Nossa! Quando li na capa do livro o marketing “O melhor livro que você terá nas mãos” (Los Angeles Times), achei um exagero. E é! Mas que o livro é bom, não resta dúvida. Um romance para ler atento, desfrutar e, ao mesmo tempo, aprender um pouco sobre a vida: seus personagens ensinam o mal viver, mas apontam para saídas mínimas disponíveis dentro do stablishment.

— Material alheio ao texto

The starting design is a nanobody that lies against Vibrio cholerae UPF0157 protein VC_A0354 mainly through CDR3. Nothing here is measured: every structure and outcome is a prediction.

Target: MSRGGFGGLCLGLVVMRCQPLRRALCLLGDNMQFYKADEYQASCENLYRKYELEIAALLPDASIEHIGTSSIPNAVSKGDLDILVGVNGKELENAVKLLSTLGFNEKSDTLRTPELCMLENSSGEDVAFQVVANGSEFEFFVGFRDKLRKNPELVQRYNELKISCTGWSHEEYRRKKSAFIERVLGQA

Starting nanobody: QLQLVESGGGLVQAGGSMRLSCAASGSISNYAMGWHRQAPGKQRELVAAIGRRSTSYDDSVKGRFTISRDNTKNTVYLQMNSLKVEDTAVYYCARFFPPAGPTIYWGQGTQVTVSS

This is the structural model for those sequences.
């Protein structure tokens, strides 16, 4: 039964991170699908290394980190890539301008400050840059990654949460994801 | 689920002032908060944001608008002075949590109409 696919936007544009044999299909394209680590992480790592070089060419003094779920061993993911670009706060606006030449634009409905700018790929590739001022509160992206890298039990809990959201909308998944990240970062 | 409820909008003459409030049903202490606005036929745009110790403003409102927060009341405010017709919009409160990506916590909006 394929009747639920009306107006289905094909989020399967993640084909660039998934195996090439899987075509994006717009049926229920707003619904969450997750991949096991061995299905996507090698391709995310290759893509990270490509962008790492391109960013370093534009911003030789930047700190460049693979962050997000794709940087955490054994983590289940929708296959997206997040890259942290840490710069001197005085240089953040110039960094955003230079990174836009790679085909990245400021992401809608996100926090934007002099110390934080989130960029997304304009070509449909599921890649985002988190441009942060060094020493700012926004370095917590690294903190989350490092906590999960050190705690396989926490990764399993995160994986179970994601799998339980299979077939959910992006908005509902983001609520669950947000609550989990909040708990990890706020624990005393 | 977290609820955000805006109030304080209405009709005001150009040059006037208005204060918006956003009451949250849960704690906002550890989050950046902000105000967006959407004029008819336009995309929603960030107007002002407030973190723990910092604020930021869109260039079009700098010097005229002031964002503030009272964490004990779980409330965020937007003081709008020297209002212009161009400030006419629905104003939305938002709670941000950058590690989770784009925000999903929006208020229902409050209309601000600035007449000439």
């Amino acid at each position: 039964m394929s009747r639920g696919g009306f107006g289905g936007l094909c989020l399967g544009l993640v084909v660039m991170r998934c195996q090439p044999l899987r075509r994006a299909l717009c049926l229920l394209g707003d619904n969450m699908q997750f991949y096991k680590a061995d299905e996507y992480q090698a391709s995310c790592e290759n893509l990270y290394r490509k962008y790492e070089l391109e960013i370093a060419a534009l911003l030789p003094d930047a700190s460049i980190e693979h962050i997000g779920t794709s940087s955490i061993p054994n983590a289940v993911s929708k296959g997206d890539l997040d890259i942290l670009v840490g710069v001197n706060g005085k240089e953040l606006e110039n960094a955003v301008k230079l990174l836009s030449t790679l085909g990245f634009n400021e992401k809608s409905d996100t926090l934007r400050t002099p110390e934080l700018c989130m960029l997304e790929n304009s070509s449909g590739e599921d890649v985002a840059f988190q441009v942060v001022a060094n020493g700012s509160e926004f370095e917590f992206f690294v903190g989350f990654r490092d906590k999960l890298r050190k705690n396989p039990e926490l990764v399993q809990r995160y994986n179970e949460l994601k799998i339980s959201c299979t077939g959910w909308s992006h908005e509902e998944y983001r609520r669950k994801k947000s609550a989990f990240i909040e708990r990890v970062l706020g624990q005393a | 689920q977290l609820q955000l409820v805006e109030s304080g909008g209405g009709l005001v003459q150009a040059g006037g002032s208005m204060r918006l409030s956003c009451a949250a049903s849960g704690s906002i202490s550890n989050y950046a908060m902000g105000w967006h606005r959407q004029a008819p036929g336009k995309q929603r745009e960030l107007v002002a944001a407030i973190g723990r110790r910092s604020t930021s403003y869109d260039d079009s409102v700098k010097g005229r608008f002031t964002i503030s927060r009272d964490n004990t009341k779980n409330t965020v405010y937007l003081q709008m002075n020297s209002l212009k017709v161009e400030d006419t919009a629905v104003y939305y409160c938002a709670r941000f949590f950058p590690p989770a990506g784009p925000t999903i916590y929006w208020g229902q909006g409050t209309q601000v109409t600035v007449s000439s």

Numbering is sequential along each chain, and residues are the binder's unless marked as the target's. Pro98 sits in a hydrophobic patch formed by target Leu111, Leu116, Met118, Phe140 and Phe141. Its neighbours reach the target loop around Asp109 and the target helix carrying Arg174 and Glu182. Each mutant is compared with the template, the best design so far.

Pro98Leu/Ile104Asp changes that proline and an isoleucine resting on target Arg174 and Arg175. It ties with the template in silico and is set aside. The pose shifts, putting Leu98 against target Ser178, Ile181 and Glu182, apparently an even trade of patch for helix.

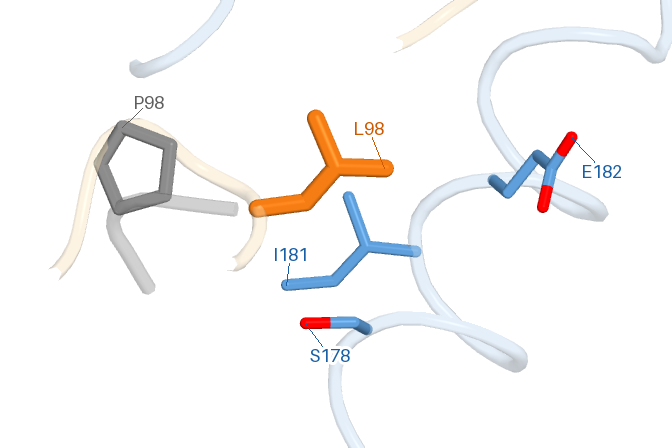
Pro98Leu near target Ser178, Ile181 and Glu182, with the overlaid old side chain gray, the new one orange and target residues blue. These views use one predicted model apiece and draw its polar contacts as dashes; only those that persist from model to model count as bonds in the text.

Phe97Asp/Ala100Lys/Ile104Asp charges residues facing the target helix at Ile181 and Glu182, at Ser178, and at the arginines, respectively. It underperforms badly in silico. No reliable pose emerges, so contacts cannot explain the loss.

Jennifer Egan usou de duas técnicas muito interessantes. Do ponto de vista narrativo, a técnica de mudança de narrador acontece sem que a gente espere. Há capítulos – a maioria deles – em que um narrador em 3ª. pessoa, onisciente e condutor do fio narrativo vai contando a história; mas há capítulos em que a narrativa vai para a primeira pessoa, narra um dos personagens! Estas mudanças repentinas de narradores faz o leitor dar um breque na leitura, recuperar o lido para avançar. Nem sempre o leitor identifica, de imediato, o novo narrador. Depois de algumas destas passagens de voz, percebe-se que antecipadamente o novo narrador apareceu de refilão no capítulo anterior. Há um capítulo, na forma de esquemas, que é até assinado por uma das personagens da trama. Escrita em gráficos, em flechas, em palavras-chave de um relacionamento entre pai e filha (Alison Blake) e desta com o irmão Lincoln. São relações familiares esquematizadas, com retomadas de falas do cotidiano.

Uma segunda técnica envolve o tempo, as rupturas com a cronologia. Se narrativa se inicia num tempo presente, faz retrocesso ao passado e aponta, em momentos de presente, o futuro da própria personagem. São momentos que levam o leitor a saber o que acontecerá com “alguém”, porque as informações lhe são antecipadas pelo narrador, como nos exemplos:

Charlie não conhece a si mesma. Dali a quatro anos, aos 18, vai entrar para um culto do outo lado da fronteira mexicana cujo carismático líder defende uma dieta de ovos crus, quase morrerá de intoxicação por salmonela antes de Lou a resgatar. O vício em cocaína exigirá uma reconstrução parcial de seu nariz, modificando sua aparência, e uma série de homens fracos e dominadores a deixará sozinha aos quase 30 anos tentando negociar a paz entre Rolph e Lou, que terão parado de se falar.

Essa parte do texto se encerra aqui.